Collected data:

□ □ □

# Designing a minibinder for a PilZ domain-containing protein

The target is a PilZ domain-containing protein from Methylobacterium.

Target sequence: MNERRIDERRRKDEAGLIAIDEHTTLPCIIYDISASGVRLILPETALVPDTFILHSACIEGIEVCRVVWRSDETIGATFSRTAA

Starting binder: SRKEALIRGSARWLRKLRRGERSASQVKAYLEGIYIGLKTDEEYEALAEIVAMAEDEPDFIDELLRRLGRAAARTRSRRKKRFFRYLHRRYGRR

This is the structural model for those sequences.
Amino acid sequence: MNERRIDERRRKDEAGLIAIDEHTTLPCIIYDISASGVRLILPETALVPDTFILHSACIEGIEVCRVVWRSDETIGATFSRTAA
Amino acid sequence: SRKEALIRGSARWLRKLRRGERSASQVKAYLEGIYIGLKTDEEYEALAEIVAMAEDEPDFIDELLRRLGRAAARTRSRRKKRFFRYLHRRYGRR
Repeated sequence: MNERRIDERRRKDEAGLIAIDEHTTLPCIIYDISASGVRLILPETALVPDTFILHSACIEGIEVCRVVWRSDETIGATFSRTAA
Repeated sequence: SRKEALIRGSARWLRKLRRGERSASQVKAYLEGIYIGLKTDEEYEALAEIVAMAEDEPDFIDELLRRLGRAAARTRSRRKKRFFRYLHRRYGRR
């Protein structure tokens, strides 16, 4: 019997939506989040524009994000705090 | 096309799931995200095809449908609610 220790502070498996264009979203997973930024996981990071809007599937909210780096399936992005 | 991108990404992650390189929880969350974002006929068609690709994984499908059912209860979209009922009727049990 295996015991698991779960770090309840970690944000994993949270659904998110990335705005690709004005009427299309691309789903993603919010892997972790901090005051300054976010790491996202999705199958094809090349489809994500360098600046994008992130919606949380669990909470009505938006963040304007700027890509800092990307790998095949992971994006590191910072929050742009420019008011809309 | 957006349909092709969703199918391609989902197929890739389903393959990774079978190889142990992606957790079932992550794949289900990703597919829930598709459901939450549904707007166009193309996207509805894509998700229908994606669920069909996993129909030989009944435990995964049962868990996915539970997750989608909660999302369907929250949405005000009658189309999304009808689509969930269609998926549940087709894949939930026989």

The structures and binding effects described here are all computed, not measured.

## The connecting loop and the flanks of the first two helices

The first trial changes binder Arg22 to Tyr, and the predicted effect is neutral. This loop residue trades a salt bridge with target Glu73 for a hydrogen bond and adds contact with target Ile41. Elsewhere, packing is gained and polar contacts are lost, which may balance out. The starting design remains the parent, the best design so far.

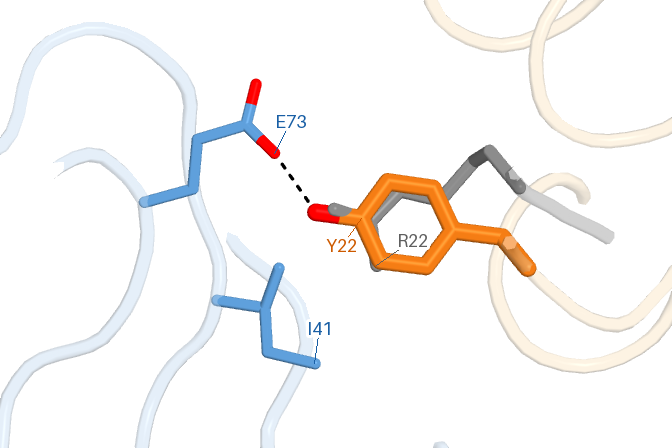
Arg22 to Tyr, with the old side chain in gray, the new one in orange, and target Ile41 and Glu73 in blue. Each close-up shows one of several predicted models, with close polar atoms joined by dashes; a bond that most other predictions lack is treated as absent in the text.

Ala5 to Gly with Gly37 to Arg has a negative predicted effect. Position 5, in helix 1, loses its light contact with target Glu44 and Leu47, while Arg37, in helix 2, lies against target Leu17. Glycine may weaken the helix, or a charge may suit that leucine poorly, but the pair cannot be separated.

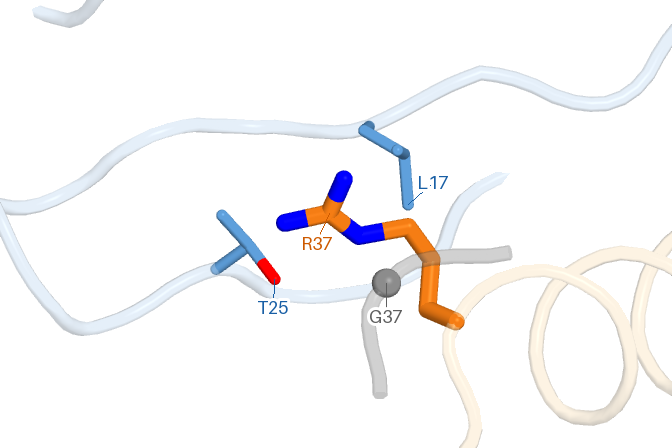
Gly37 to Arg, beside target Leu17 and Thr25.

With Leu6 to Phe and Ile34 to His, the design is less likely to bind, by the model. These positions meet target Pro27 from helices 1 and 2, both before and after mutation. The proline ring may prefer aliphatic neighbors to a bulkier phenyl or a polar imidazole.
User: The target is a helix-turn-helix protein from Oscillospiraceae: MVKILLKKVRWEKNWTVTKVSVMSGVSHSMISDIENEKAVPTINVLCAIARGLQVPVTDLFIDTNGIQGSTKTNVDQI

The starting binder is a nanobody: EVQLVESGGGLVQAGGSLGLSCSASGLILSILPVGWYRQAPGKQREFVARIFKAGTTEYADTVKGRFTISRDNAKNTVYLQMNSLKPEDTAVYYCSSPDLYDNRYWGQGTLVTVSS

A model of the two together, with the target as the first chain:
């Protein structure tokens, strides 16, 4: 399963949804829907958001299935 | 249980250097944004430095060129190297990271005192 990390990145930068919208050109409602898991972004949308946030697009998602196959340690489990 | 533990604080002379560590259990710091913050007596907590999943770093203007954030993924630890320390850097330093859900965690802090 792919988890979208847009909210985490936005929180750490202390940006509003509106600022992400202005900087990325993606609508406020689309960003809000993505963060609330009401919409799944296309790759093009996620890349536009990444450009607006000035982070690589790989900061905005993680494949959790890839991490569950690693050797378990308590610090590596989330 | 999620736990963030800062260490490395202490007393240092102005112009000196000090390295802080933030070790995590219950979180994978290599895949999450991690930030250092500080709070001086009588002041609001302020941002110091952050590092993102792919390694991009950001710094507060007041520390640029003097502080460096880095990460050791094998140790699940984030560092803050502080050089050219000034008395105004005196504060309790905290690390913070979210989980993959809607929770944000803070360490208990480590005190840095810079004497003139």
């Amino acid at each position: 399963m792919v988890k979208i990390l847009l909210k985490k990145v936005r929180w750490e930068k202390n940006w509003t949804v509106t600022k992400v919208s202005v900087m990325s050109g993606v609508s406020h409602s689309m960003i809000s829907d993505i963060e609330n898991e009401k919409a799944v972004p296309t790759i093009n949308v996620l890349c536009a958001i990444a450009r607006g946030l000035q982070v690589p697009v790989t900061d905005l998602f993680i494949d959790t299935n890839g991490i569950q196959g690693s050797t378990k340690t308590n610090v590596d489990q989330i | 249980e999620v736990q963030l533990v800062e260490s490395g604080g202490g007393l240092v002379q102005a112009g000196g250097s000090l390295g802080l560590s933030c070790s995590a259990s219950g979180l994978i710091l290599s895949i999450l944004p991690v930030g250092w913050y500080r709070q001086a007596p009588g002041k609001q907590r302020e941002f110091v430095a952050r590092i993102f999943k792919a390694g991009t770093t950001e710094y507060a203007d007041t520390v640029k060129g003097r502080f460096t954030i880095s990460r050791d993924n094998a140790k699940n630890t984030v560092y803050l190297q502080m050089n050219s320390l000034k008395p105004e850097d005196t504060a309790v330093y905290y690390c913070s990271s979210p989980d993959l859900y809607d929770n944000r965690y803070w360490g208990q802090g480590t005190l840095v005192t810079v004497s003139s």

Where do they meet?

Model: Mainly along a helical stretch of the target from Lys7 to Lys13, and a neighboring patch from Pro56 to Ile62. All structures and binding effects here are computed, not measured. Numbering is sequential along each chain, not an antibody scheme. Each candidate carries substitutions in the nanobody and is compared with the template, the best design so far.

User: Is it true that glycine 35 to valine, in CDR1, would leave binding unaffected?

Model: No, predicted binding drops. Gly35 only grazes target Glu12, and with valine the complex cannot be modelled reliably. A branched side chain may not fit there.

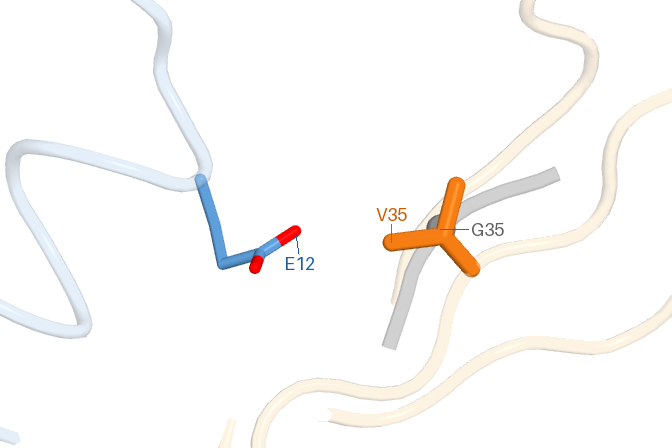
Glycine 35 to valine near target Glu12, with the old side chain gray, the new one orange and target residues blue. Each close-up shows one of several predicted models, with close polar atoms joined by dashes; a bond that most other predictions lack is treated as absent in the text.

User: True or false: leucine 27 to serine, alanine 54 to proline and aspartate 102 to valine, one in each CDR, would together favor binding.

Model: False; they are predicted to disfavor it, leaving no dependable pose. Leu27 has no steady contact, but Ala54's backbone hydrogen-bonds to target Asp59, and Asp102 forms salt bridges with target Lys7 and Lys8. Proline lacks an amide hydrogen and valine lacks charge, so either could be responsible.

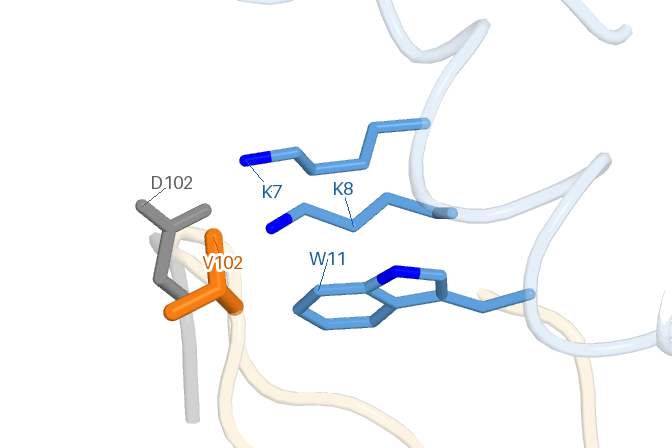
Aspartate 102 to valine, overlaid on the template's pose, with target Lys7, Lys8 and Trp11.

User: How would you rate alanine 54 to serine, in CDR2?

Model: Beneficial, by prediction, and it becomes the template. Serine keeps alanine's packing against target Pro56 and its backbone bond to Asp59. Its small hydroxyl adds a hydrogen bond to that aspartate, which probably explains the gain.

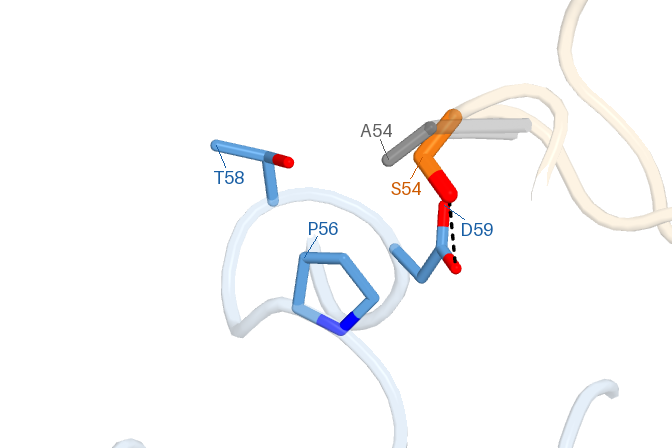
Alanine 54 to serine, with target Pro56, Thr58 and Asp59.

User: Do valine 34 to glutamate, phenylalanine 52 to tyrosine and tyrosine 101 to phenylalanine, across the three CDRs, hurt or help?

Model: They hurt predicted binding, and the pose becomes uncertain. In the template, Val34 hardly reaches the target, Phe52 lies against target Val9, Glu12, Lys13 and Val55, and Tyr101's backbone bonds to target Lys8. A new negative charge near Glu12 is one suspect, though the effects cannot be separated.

□ □ □

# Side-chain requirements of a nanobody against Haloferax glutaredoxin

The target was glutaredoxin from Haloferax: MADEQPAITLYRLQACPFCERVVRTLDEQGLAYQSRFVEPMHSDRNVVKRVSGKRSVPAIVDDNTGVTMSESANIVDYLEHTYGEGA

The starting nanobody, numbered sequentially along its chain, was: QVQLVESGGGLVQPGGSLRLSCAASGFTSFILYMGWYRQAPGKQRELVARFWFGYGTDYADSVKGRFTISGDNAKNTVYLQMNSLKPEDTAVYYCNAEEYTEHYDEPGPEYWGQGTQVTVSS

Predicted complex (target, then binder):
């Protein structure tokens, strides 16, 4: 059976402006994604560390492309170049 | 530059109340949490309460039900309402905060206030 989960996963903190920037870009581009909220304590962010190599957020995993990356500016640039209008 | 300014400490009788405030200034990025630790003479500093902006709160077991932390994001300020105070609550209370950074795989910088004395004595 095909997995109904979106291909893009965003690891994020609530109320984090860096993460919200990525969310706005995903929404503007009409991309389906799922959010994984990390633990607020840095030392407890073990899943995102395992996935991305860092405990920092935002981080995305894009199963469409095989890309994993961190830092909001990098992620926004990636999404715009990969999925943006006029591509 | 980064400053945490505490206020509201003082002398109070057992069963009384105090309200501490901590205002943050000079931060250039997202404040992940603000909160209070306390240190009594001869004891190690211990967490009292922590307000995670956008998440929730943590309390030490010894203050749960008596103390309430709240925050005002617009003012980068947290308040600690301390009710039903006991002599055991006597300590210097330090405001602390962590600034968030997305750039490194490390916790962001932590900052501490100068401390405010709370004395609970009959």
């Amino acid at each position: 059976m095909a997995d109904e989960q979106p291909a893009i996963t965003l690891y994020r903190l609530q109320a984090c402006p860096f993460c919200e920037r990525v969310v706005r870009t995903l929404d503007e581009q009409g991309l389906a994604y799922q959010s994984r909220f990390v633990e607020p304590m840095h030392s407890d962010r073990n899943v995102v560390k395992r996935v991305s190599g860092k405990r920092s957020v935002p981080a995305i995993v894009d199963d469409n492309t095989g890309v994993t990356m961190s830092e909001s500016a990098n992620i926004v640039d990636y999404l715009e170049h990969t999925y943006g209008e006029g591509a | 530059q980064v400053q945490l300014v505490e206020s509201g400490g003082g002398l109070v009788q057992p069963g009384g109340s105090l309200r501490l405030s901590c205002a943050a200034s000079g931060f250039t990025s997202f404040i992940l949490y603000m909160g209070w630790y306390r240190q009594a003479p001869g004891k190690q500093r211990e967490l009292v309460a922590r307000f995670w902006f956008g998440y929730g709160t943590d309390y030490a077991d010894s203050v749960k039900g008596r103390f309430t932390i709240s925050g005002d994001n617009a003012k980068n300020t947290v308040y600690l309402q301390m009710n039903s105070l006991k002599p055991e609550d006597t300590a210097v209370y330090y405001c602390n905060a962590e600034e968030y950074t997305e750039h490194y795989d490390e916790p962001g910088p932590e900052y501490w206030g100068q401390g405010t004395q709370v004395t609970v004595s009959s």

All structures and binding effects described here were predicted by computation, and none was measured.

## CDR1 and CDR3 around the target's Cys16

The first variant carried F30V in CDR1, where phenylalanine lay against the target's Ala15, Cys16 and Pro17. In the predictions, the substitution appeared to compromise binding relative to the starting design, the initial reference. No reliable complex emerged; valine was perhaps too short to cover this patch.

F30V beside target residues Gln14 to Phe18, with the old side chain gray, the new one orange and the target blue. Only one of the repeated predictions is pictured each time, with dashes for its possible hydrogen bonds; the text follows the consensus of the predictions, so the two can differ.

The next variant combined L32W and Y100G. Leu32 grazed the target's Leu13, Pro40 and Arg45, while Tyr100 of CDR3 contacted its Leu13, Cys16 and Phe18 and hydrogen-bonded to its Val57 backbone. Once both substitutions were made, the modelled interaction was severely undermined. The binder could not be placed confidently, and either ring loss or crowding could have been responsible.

□ □ □

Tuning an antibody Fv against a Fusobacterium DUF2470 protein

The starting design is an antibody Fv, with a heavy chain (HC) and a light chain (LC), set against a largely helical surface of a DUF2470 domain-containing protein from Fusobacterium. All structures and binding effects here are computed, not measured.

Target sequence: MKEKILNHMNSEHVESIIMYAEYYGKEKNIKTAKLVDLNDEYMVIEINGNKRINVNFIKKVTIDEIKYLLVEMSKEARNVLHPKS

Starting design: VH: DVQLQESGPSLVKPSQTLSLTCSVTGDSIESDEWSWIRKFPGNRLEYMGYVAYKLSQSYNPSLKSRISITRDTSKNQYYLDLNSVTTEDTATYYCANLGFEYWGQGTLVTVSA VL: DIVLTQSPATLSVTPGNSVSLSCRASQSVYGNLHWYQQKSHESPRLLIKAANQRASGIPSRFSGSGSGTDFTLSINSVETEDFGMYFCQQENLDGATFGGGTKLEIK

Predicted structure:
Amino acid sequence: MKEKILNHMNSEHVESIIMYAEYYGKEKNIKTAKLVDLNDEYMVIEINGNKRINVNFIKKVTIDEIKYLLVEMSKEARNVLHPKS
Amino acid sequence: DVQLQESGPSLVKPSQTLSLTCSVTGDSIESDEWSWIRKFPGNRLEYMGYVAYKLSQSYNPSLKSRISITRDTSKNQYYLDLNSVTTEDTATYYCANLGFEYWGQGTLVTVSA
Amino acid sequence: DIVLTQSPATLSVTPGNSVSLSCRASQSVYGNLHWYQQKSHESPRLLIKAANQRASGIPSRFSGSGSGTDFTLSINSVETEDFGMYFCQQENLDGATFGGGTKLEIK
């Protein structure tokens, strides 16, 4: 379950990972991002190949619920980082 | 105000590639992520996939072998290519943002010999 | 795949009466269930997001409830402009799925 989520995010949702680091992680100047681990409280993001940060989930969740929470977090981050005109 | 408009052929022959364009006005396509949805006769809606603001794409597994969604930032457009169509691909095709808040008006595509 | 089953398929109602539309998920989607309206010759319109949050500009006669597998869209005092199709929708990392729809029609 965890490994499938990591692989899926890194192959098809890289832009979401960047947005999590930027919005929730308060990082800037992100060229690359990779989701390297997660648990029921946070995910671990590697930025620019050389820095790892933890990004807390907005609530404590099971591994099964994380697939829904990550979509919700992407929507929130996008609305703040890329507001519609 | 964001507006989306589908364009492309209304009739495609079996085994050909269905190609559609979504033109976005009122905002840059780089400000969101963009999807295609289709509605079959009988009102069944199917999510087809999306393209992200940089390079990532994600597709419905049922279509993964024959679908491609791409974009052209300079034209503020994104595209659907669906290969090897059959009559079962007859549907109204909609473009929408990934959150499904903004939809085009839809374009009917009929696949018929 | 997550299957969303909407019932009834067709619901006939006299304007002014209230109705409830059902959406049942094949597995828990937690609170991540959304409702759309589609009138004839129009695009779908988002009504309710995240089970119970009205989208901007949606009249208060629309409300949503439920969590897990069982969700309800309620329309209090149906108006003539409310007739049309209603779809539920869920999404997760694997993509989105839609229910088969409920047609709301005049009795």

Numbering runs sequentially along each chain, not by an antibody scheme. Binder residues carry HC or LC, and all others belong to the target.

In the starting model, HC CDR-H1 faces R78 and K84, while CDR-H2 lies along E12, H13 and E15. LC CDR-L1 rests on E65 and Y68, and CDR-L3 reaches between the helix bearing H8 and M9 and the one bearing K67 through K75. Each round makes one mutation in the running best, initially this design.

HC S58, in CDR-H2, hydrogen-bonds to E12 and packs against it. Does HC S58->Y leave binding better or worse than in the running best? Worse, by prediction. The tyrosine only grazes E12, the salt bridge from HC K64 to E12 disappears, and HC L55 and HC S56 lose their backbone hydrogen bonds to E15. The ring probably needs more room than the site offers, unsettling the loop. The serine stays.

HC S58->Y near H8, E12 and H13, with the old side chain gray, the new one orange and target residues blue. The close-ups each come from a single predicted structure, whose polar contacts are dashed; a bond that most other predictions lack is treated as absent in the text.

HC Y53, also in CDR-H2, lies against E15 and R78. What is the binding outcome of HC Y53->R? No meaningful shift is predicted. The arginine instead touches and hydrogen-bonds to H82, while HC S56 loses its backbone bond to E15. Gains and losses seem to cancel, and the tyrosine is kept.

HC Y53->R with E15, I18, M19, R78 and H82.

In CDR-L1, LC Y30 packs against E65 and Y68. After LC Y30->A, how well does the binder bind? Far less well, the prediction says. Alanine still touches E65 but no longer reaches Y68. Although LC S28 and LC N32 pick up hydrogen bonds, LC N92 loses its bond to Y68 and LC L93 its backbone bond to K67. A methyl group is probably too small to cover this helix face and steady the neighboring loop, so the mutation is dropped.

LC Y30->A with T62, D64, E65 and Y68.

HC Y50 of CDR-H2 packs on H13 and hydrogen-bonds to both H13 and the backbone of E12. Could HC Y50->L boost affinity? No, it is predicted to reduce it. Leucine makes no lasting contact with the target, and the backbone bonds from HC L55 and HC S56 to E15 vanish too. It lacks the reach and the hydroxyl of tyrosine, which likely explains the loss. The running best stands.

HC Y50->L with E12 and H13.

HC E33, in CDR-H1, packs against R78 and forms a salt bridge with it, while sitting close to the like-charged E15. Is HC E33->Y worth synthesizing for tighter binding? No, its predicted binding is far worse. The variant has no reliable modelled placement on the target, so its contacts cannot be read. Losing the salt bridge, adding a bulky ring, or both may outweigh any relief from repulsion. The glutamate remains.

□ □ □

Task item – If the word "nanobody" is on a line above, return that line.

Written answer –
The starting binder is a nanobody: EVQLVESGGGLVQAGGSLGLSCSASGLILSILPVGWYRQAPGKQREFVARIFKAGTTEYADTVKGRFTISRDNAKNTVYLQMNSLKPEDTAVYYCSSPDLYDNRYWGQGTLVTVSS
Model: Mainly along a helical stretch of the target from Lys7 to Lys13, and a neighboring patch from Pro56 to Ile62. All structures and binding effects here are computed, not measured. Numbering is sequential along each chain, not an antibody scheme. Each candidate carries substitutions in the nanobody and is compared with the template, the best design so far.
# Side-chain requirements of a nanobody against Haloferax glutaredoxin
The starting nanobody, numbered sequentially along its chain, was: QVQLVESGGGLVQPGGSLRLSCAASGFTSFILYMGWYRQAPGKQRELVARFWFGYGTDYADSVKGRFTISGDNAKNTVYLQMNSLKPEDTAVYYCNAEEYTEHYDEPGPEYWGQGTQVTVSS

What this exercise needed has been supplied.